### Exercise brief
In the material below, the lines between the one holding "## p.Asp50Tyr" and the one holding "Both helix 3", inclusive, are to be set down word for word. Pictures stay out.
Provided data Block Start
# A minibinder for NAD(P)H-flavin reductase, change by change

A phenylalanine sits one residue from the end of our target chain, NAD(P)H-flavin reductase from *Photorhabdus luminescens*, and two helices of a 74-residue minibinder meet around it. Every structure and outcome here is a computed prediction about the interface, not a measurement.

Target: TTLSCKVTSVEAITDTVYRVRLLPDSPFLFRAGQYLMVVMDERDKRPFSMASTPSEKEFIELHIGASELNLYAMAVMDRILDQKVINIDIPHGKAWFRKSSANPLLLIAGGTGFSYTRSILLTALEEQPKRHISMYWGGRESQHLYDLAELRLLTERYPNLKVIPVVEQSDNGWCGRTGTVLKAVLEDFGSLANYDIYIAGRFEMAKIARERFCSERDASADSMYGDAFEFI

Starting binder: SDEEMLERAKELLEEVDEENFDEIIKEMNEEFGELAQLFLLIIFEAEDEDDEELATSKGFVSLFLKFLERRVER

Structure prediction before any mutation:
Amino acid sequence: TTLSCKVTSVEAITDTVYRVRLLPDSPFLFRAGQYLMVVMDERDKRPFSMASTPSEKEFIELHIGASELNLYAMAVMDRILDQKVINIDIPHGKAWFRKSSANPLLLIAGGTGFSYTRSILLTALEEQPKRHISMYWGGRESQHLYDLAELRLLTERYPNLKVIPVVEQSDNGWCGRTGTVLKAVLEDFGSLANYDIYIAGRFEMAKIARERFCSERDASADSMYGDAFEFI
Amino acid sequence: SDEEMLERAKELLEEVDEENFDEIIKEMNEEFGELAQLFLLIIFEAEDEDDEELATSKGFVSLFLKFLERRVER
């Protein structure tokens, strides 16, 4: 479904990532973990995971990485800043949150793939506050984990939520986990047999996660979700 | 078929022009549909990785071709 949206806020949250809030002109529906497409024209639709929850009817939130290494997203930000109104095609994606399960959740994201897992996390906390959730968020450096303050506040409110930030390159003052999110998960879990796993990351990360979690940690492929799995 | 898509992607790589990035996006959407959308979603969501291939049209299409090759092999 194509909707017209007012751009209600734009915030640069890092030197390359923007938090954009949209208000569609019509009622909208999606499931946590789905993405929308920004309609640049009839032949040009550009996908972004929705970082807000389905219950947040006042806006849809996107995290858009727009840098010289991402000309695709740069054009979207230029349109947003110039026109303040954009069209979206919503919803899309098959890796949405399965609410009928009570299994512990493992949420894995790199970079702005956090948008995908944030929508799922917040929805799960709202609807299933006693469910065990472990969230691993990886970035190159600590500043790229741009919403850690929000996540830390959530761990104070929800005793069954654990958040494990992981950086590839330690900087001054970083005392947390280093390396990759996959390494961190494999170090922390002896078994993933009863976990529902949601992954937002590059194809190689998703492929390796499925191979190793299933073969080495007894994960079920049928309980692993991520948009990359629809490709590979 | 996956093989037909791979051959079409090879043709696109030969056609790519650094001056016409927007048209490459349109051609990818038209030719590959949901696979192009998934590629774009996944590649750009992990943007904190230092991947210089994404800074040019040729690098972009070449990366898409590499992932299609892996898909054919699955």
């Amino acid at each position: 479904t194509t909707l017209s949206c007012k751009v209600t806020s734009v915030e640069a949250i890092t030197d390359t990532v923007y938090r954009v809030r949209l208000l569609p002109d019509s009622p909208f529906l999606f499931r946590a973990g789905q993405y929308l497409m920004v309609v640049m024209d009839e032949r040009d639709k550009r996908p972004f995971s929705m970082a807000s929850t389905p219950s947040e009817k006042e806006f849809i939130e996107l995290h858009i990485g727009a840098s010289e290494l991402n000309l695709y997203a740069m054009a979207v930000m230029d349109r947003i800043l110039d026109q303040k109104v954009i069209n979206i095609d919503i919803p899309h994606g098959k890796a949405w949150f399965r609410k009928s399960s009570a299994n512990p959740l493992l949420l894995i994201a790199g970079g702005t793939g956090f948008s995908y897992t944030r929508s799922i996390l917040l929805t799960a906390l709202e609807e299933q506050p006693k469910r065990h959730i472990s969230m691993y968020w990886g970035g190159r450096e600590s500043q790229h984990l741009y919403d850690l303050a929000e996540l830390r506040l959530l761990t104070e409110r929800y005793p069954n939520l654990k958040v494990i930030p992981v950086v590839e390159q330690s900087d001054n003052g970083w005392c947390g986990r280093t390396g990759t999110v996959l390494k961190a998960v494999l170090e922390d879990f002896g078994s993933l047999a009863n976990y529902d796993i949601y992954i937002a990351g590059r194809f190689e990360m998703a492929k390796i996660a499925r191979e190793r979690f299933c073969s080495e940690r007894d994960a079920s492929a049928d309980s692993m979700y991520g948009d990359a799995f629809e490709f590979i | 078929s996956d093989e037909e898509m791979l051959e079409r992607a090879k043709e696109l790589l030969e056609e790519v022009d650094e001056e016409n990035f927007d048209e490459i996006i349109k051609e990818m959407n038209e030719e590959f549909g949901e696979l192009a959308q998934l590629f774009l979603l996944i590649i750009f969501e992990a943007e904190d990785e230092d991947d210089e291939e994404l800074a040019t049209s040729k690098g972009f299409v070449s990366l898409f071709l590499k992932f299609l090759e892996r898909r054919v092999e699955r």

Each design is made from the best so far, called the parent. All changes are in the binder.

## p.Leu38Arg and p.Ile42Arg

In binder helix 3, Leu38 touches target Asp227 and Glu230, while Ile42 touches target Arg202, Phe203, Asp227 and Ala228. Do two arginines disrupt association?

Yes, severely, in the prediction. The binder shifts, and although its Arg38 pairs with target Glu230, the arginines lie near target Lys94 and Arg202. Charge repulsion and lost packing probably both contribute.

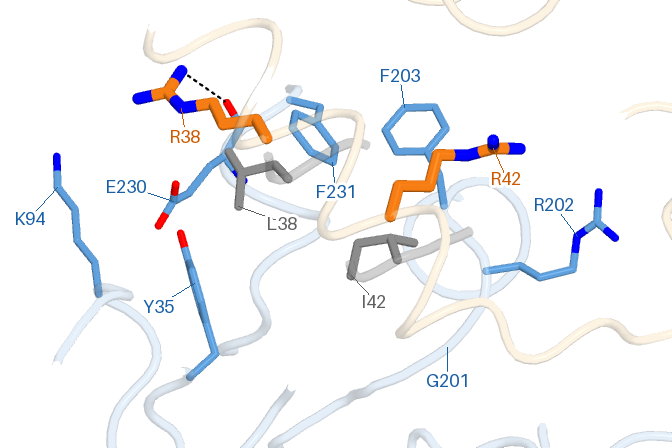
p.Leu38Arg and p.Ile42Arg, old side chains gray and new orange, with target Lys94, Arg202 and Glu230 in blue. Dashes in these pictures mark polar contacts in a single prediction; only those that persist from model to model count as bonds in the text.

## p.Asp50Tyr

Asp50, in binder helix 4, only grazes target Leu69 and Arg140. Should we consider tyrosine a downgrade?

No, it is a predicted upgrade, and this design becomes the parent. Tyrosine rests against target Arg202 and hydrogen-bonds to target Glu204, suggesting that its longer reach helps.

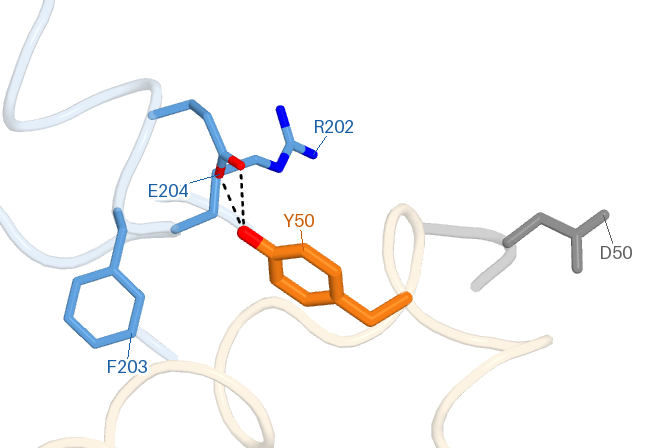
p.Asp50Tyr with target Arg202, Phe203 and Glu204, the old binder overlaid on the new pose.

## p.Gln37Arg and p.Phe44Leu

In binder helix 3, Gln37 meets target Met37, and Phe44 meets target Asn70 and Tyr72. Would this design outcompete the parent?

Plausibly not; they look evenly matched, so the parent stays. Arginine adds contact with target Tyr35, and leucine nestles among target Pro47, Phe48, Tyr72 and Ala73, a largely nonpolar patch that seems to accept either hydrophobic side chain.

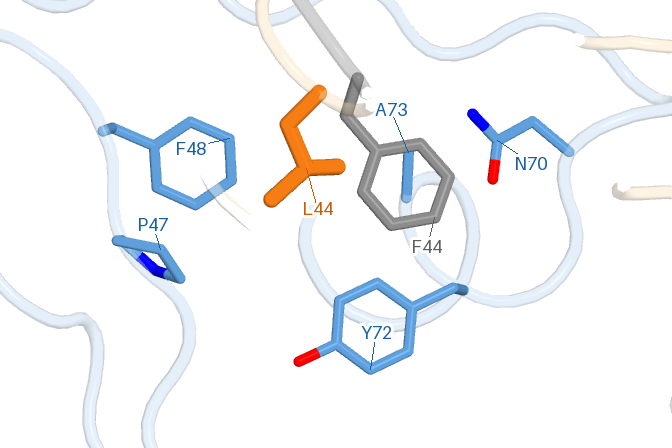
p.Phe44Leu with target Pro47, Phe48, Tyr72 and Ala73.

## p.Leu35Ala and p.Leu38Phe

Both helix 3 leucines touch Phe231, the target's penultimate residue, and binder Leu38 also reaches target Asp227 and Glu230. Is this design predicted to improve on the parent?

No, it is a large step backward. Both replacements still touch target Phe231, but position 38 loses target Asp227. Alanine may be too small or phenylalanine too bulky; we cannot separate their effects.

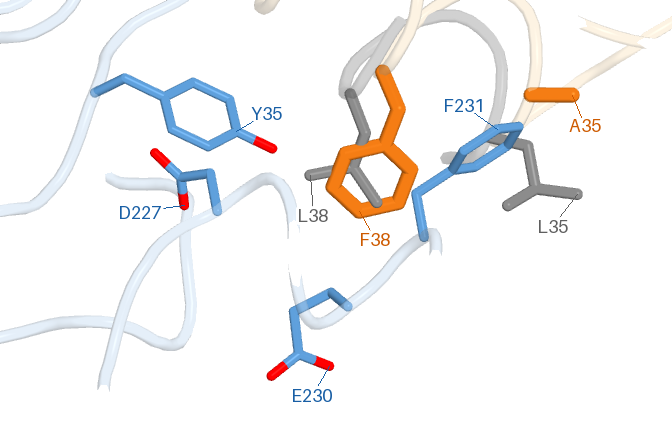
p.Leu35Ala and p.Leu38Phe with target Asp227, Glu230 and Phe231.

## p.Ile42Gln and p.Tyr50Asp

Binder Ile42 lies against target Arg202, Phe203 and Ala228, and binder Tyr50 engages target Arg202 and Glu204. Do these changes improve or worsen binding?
Provided data Block End
Provided data Block Start
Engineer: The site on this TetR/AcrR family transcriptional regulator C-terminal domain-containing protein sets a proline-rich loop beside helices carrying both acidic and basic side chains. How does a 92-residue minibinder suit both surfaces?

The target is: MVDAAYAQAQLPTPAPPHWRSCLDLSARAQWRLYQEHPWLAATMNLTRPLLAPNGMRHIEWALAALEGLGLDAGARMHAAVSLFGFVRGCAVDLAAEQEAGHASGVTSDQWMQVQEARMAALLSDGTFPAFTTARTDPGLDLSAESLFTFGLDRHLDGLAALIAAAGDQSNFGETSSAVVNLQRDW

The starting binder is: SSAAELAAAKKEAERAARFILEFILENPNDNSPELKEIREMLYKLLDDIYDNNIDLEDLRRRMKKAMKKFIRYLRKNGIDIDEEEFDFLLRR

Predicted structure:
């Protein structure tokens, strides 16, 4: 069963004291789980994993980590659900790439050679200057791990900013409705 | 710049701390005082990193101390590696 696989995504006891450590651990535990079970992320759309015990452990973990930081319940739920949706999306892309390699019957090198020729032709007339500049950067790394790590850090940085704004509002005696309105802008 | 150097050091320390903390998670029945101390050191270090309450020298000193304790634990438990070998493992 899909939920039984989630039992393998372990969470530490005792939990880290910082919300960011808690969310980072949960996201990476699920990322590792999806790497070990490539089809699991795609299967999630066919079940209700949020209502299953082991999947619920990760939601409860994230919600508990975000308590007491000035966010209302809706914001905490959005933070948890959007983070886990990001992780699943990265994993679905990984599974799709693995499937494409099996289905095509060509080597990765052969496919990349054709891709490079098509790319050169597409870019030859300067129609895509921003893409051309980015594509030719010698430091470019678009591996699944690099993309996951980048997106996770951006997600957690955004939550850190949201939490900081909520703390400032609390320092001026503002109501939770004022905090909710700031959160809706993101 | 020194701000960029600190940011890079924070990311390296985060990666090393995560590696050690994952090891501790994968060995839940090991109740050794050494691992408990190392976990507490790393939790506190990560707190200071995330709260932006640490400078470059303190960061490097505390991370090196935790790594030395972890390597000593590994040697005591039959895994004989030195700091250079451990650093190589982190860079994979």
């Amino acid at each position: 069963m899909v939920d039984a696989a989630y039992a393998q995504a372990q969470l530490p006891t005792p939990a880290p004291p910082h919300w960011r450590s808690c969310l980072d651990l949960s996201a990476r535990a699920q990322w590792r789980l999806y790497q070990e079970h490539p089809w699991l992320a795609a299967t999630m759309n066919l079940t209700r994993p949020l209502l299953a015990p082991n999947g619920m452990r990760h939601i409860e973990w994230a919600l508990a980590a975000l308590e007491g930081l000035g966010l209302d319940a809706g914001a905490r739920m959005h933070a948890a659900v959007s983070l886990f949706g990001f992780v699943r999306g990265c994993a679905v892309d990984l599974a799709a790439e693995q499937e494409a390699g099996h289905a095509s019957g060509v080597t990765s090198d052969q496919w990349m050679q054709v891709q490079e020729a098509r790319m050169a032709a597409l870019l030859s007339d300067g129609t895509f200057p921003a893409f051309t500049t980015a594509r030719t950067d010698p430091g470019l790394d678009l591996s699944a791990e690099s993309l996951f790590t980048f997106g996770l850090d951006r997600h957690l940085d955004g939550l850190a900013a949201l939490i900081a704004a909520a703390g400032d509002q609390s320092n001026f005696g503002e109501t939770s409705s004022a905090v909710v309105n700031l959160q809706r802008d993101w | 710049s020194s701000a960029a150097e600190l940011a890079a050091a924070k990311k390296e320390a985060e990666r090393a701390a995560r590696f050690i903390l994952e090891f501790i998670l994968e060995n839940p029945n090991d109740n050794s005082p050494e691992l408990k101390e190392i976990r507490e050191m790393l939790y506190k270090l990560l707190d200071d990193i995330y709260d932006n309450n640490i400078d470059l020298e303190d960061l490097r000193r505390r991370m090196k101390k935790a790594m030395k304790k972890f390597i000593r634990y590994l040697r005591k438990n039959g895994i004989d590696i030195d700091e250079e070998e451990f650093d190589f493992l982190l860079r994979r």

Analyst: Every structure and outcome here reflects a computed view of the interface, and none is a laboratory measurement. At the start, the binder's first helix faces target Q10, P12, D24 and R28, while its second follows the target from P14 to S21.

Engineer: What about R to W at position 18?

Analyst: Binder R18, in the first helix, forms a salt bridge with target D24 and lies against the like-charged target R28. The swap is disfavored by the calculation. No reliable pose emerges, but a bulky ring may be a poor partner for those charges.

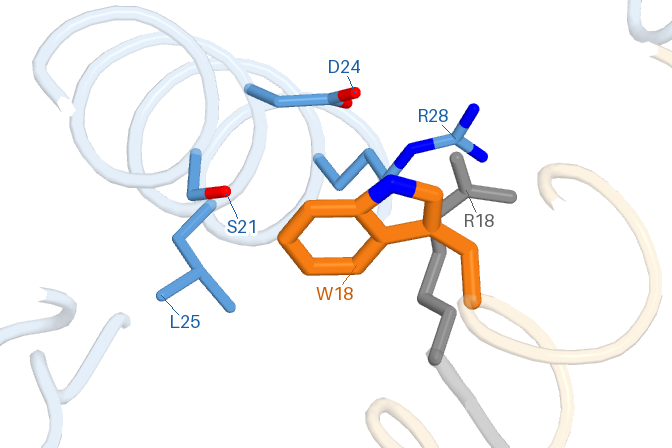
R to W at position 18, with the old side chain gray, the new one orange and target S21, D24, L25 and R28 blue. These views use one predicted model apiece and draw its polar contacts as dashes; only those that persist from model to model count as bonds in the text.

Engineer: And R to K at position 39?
Provided data Block End
### Exercise solution
## p.Asp50Tyr

Asp50, in binder helix 4, only grazes target Leu69 and Arg140. Should we consider tyrosine a downgrade?

No, it is a predicted upgrade, and this design becomes the parent. Tyrosine rests against target Arg202 and hydrogen-bonds to target Glu204, suggesting that its longer reach helps.

p.Asp50Tyr with target Arg202, Phe203 and Glu204, the old binder overlaid on the new pose.

## p.Gln37Arg and p.Phe44Leu

In binder helix 3, Gln37 meets target Met37, and Phe44 meets target Asn70 and Tyr72. Would this design outcompete the parent?

Plausibly not; they look evenly matched, so the parent stays. Arginine adds contact with target Tyr35, and leucine nestles among target Pro47, Phe48, Tyr72 and Ala73, a largely nonpolar patch that seems to accept either hydrophobic side chain.

p.Phe44Leu with target Pro47, Phe48, Tyr72 and Ala73.

## p.Leu35Ala and p.Leu38Phe

Both helix 3 leucines touch Phe231, the target's penultimate residue, and binder Leu38 also reaches target Asp227 and Glu230. Is this design predicted to improve on the parent?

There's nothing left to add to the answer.